La strada dovrebbe rappresentare il punto di incontro di diverse sensibilità: la lotta per il miglioramento delle condizioni materiali dei lavoratori e la prospettiva politica di un cambiamento generale, la concretezza dell’azione nella difesa degli interessi dei singoli e la radicalità delle proposte per la realizzazione dell’interesse collettivo, la democrazia e l’orizzontalità dell’organizzazione del sindacato.

Guardando al futuro, occorre ripensare e rivalutare la storia del sindacato, quella precedente alla mia esperienza seppe fare innovazione sociale, dando vita alle mutue di solidarietà, al movimento cooperativo dei braccianti e degli artigiani, alle Camere del lavoro, alle Casse rurali, ad una idea di sindacato fondato sulla confederalità, quella che ho vissuto seppe dare diritti, contrattazione e conquiste sociali.

Un sindacato che rivendicava e che faceva resistenza ai padroni (solidarietà contro), ma che costruiva pratiche di mutuo appoggio (solidarietà per), forme nuove di cittadinanza sociale e civica capace di dare identità collettiva e di costruire pratiche inedite di emancipazione, grazie all’auto-organizzazione e ad una democrazia dal basso contro le forme verticali e gerarchiche connaturate ad ogni organizzazione tradizionale.

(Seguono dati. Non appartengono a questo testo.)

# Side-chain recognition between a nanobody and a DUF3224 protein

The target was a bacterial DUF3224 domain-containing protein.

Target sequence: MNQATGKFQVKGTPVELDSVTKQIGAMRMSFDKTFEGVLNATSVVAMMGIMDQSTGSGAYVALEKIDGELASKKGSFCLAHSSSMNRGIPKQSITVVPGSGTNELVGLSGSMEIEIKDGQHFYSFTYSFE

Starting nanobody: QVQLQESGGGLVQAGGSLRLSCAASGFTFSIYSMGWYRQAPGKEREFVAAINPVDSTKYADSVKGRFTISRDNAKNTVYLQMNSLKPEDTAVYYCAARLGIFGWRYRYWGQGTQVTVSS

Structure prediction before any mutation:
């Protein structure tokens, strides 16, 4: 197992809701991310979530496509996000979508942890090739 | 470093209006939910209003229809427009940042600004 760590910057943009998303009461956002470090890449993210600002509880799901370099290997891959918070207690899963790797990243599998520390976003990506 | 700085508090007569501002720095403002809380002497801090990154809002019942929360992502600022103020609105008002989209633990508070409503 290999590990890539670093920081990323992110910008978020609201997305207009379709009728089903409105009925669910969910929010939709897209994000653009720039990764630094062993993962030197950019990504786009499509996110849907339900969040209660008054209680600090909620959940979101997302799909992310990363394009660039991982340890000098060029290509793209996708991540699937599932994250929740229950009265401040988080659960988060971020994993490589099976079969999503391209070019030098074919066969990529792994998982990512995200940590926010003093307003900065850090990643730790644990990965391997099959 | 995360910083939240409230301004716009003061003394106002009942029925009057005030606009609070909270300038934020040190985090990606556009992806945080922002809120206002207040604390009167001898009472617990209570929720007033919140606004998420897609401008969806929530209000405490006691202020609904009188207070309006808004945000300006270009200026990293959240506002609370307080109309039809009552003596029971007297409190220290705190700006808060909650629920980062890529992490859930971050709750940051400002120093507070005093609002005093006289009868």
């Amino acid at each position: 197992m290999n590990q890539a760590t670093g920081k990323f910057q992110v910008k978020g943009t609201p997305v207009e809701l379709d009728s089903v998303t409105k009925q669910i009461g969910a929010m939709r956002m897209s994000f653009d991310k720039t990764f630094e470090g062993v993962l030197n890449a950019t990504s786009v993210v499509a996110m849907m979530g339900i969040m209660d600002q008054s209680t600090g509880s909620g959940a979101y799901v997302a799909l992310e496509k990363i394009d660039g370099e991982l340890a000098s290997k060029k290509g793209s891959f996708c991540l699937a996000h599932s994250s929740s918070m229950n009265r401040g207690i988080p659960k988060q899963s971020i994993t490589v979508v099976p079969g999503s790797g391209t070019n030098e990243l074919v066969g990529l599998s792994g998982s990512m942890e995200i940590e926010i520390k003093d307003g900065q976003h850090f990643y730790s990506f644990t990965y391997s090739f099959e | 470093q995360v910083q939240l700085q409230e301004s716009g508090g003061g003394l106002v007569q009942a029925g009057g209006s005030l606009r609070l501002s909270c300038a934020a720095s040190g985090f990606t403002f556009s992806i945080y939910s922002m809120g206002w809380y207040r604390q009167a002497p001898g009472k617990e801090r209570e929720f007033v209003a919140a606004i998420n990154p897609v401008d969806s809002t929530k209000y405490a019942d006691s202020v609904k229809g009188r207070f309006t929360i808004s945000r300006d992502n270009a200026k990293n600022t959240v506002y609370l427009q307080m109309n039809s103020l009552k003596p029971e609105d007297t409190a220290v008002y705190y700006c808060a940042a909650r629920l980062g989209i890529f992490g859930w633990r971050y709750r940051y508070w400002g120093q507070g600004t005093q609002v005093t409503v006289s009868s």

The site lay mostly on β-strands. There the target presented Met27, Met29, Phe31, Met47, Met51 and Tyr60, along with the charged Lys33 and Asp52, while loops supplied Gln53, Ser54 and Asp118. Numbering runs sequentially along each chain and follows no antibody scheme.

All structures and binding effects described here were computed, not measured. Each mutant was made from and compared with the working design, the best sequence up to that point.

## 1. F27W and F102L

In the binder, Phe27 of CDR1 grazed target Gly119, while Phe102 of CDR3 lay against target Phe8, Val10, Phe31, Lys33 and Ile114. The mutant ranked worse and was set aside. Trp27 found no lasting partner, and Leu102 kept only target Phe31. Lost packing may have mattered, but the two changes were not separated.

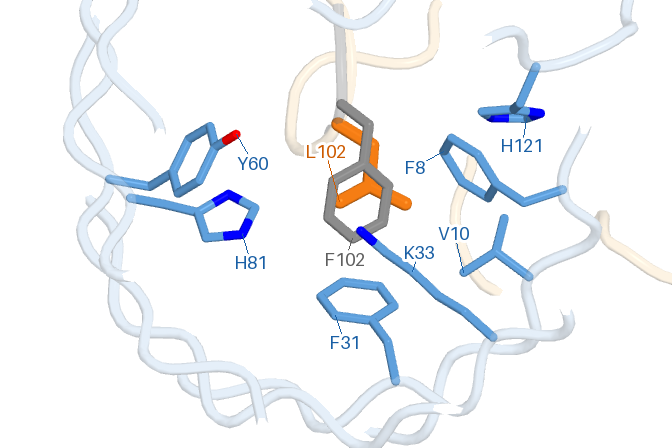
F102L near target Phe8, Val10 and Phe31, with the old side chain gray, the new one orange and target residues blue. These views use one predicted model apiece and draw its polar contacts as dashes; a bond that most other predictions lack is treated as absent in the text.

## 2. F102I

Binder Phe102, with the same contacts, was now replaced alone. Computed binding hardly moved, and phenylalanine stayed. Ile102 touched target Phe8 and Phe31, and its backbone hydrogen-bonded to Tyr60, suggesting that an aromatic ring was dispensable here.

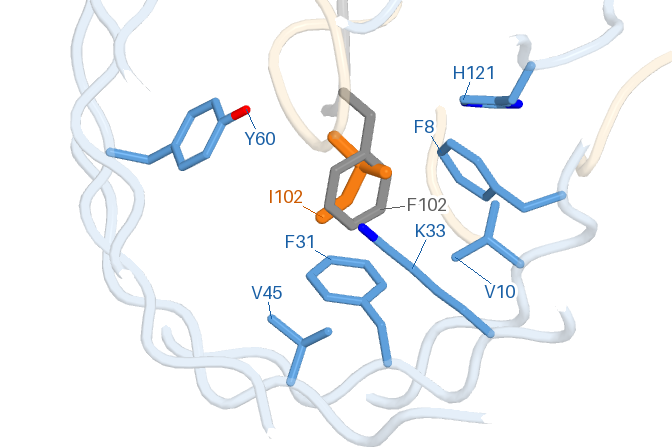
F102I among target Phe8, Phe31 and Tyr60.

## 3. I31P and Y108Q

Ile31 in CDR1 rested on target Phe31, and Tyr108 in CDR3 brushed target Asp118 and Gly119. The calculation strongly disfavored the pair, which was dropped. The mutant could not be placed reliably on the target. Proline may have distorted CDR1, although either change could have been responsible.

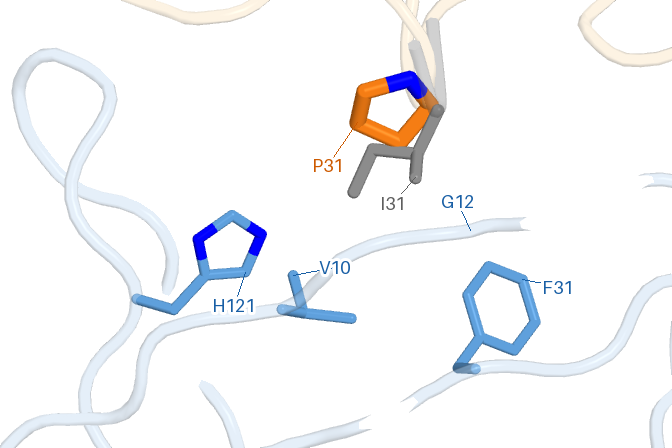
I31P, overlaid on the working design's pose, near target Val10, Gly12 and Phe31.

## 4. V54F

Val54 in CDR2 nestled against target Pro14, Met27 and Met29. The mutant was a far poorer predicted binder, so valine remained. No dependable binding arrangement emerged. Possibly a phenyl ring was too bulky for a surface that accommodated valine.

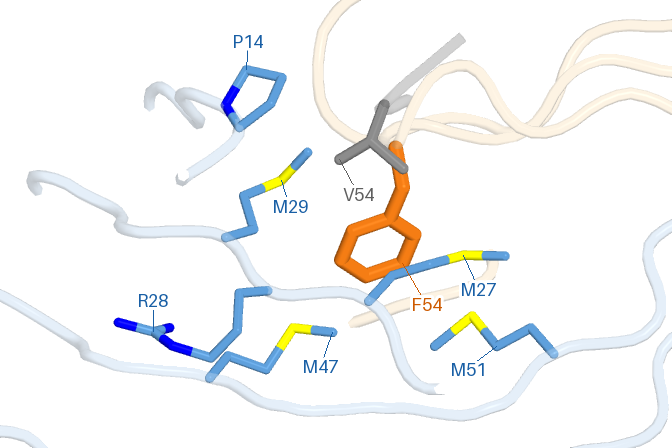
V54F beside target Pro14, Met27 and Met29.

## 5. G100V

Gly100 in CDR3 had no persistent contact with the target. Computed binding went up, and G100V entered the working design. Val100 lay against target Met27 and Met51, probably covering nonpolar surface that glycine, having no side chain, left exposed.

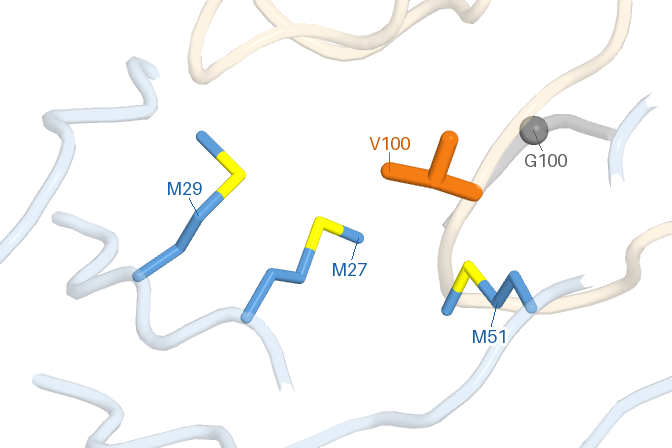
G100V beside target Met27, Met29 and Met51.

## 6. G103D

Quella storia costituirebbe la modernità che il sindacato ha davanti a sé, se vuole ridarsi forza e rilanciarsi.

Ritornerei a quanto diceva Giulio Pastore, nel 1951 al primo Congresso nazionale della Cisl: «Non abbiamo niente dietro di noi. Non partiti, non movimenti ideologici, non abbiamo neanche una tradizione (…) Dobbiamo creare tutto dal nuovo».

Oggi la strada è questa abbandonare le marchette, lasciarsi dietro le divisioni ideologiche, riprendere un’attività che tenga conto della reale condizione dei lavoratori, da qui rimettere insieme i cocci e ripartire a testa bassa per riportare il lavoro al centro della società, facendo recuperare ai lavoratori quella dignità che la politica e il capitale gli hanno demolito.